[Goal of the exercise] Each entry below should be echoed exactly, with pictures omitted.

[Information given]
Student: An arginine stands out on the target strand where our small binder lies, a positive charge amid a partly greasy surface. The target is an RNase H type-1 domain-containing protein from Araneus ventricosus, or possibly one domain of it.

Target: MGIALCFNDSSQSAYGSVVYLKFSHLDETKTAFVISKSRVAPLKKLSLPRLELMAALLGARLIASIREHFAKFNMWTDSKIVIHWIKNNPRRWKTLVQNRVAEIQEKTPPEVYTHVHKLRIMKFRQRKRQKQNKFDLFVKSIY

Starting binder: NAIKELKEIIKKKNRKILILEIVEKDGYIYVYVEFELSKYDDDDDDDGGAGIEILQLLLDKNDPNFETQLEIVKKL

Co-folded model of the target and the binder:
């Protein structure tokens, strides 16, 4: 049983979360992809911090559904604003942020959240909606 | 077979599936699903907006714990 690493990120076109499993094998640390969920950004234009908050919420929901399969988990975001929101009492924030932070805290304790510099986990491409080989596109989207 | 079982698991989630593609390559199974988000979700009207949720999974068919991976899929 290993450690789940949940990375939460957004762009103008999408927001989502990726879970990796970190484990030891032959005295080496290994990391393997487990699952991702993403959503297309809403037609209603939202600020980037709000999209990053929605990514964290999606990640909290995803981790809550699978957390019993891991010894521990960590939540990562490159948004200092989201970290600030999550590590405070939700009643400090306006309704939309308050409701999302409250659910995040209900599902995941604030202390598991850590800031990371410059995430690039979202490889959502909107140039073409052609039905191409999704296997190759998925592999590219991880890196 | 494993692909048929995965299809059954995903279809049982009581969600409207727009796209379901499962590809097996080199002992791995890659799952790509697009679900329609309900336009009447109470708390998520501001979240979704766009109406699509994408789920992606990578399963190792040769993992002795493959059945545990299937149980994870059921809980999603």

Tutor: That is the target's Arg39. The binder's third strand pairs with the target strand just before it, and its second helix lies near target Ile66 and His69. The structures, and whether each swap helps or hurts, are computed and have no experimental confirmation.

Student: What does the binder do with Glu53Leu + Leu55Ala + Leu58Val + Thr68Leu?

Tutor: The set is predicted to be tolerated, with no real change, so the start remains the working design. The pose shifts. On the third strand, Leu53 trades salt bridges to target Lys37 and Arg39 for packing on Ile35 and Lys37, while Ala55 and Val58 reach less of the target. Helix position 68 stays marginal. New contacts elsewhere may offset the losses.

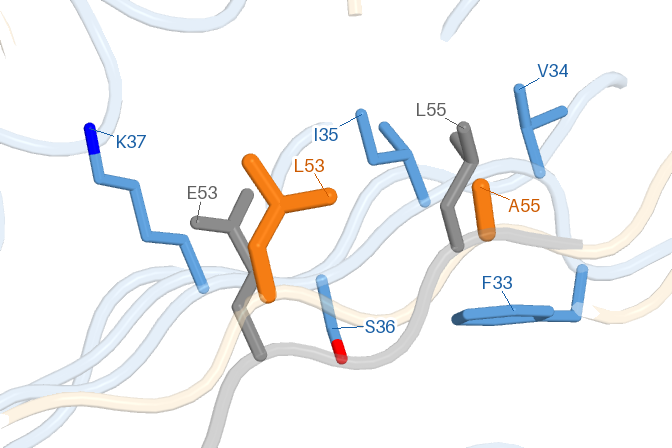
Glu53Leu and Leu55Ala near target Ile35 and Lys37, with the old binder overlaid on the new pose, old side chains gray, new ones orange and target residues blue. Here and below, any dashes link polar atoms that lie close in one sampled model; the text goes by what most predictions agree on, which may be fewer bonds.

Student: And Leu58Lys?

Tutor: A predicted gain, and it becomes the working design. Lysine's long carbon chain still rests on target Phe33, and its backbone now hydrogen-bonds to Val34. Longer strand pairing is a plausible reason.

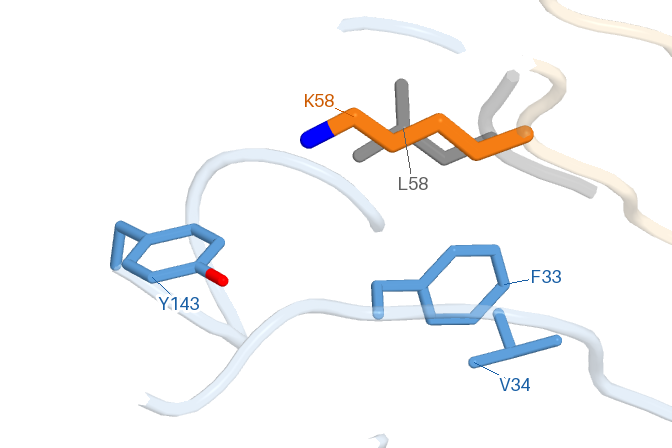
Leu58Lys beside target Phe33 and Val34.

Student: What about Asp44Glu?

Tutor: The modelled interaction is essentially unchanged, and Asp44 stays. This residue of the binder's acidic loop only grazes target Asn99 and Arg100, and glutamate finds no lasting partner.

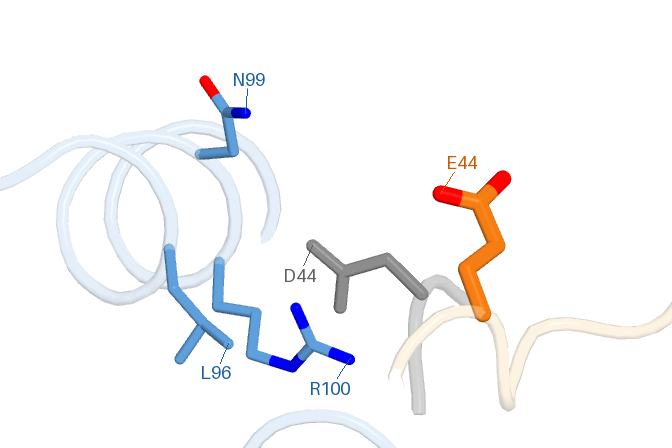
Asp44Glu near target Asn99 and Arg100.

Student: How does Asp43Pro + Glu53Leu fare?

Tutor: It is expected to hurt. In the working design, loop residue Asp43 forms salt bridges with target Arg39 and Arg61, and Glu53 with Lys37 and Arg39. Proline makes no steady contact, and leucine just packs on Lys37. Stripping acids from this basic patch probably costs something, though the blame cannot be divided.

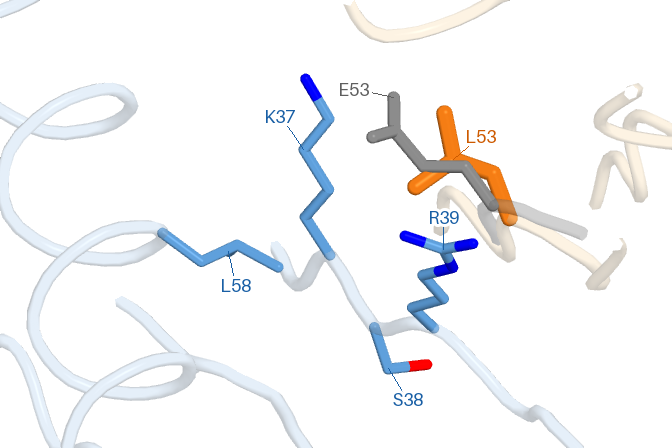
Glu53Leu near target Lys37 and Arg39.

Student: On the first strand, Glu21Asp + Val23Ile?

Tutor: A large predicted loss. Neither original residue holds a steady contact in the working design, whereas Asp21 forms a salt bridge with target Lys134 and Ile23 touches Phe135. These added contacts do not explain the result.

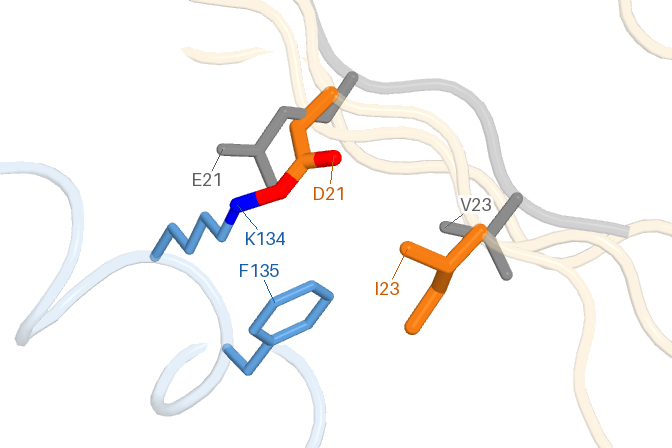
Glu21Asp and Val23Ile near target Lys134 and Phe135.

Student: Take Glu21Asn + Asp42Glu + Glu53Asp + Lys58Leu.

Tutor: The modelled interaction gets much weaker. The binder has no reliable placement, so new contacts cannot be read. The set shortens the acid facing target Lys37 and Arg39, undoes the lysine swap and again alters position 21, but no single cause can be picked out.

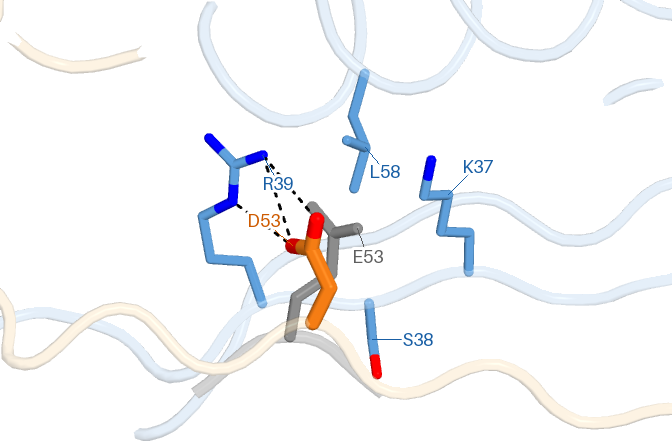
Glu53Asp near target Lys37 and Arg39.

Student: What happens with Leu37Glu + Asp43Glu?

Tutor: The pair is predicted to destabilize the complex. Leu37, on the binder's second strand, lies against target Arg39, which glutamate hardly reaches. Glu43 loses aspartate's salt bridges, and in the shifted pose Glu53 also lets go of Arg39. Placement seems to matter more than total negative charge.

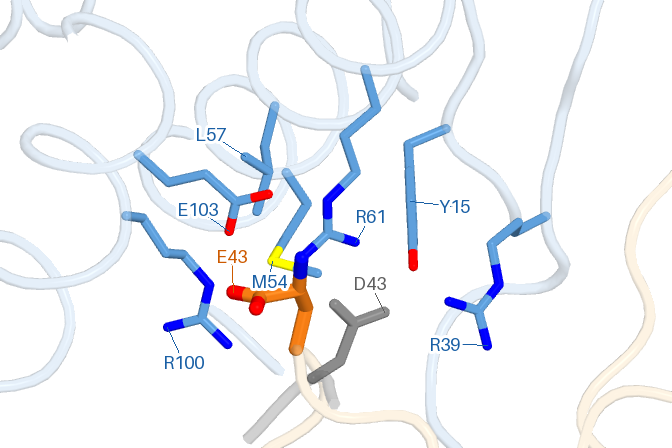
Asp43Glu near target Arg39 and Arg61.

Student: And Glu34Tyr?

[Your solution]
Student: An arginine stands out on the target strand where our small binder lies, a positive charge amid a partly greasy surface. The target is an RNase H type-1 domain-containing protein from Araneus ventricosus, or possibly one domain of it.

Target: MGIALCFNDSSQSAYGSVVYLKFSHLDETKTAFVISKSRVAPLKKLSLPRLELMAALLGARLIASIREHFAKFNMWTDSKIVIHWIKNNPRRWKTLVQNRVAEIQEKTPPEVYTHVHKLRIMKFRQRKRQKQNKFDLFVKSIY

Starting binder: NAIKELKEIIKKKNRKILILEIVEKDGYIYVYVEFELSKYDDDDDDDGGAGIEILQLLLDKNDPNFETQLEIVKKL

Co-folded model of the target and the binder:
């Protein structure tokens, strides 16, 4: 049983979360992809911090559904604003942020959240909606 | 077979599936699903907006714990 690493990120076109499993094998640390969920950004234009908050919420929901399969988990975001929101009492924030932070805290304790510099986990491409080989596109989207 | 079982698991989630593609390559199974988000979700009207949720999974068919991976899929 290993450690789940949940990375939460957004762009103008999408927001989502990726879970990796970190484990030891032959005295080496290994990391393997487990699952991702993403959503297309809403037609209603939202600020980037709000999209990053929605990514964290999606990640909290995803981790809550699978957390019993891991010894521990960590939540990562490159948004200092989201970290600030999550590590405070939700009643400090306006309704939309308050409701999302409250659910995040209900599902995941604030202390598991850590800031990371410059995430690039979202490889959502909107140039073409052609039905191409999704296997190759998925592999590219991880890196 | 494993692909048929995965299809059954995903279809049982009581969600409207727009796209379901499962590809097996080199002992791995890659799952790509697009679900329609309900336009009447109470708390998520501001979240979704766009109406699509994408789920992606990578399963190792040769993992002795493959059945545990299937149980994870059921809980999603």

Tutor: That is the target's Arg39. The binder's third strand pairs with the target strand just before it, and its second helix lies near target Ile66 and His69. The structures, and whether each swap helps or hurts, are computed and have no experimental confirmation.

Student: What does the binder do with Glu53Leu + Leu55Ala + Leu58Val + Thr68Leu?

Tutor: The set is predicted to be tolerated, with no real change, so the start remains the working design. The pose shifts. On the third strand, Leu53 trades salt bridges to target Lys37 and Arg39 for packing on Ile35 and Lys37, while Ala55 and Val58 reach less of the target. Helix position 68 stays marginal. New contacts elsewhere may offset the losses.

Glu53Leu and Leu55Ala near target Ile35 and Lys37, with the old binder overlaid on the new pose, old side chains gray, new ones orange and target residues blue. Here and below, any dashes link polar atoms that lie close in one sampled model; the text goes by what most predictions agree on, which may be fewer bonds.

Student: And Leu58Lys?

Tutor: A predicted gain, and it becomes the working design. Lysine's long carbon chain still rests on target Phe33, and its backbone now hydrogen-bonds to Val34. Longer strand pairing is a plausible reason.

Leu58Lys beside target Phe33 and Val34.

Student: What about Asp44Glu?

Tutor: The modelled interaction is essentially unchanged, and Asp44 stays. This residue of the binder's acidic loop only grazes target Asn99 and Arg100, and glutamate finds no lasting partner.

Asp44Glu near target Asn99 and Arg100.

Student: How does Asp43Pro + Glu53Leu fare?

Tutor: It is expected to hurt. In the working design, loop residue Asp43 forms salt bridges with target Arg39 and Arg61, and Glu53 with Lys37 and Arg39. Proline makes no steady contact, and leucine just packs on Lys37. Stripping acids from this basic patch probably costs something, though the blame cannot be divided.

Glu53Leu near target Lys37 and Arg39.

Student: On the first strand, Glu21Asp + Val23Ile?

Tutor: A large predicted loss. Neither original residue holds a steady contact in the working design, whereas Asp21 forms a salt bridge with target Lys134 and Ile23 touches Phe135. These added contacts do not explain the result.

Glu21Asp and Val23Ile near target Lys134 and Phe135.

Student: Take Glu21Asn + Asp42Glu + Glu53Asp + Lys58Leu.

Tutor: The modelled interaction gets much weaker. The binder has no reliable placement, so new contacts cannot be read. The set shortens the acid facing target Lys37 and Arg39, undoes the lysine swap and again alters position 21, but no single cause can be picked out.

Glu53Asp near target Lys37 and Arg39.

Student: What happens with Leu37Glu + Asp43Glu?

Tutor: The pair is predicted to destabilize the complex. Leu37, on the binder's second strand, lies against target Arg39, which glutamate hardly reaches. Glu43 loses aspartate's salt bridges, and in the shifted pose Glu53 also lets go of Arg39. Placement seems to matter more than total negative charge.

Asp43Glu near target Arg39 and Arg61.

Student: And Glu34Tyr?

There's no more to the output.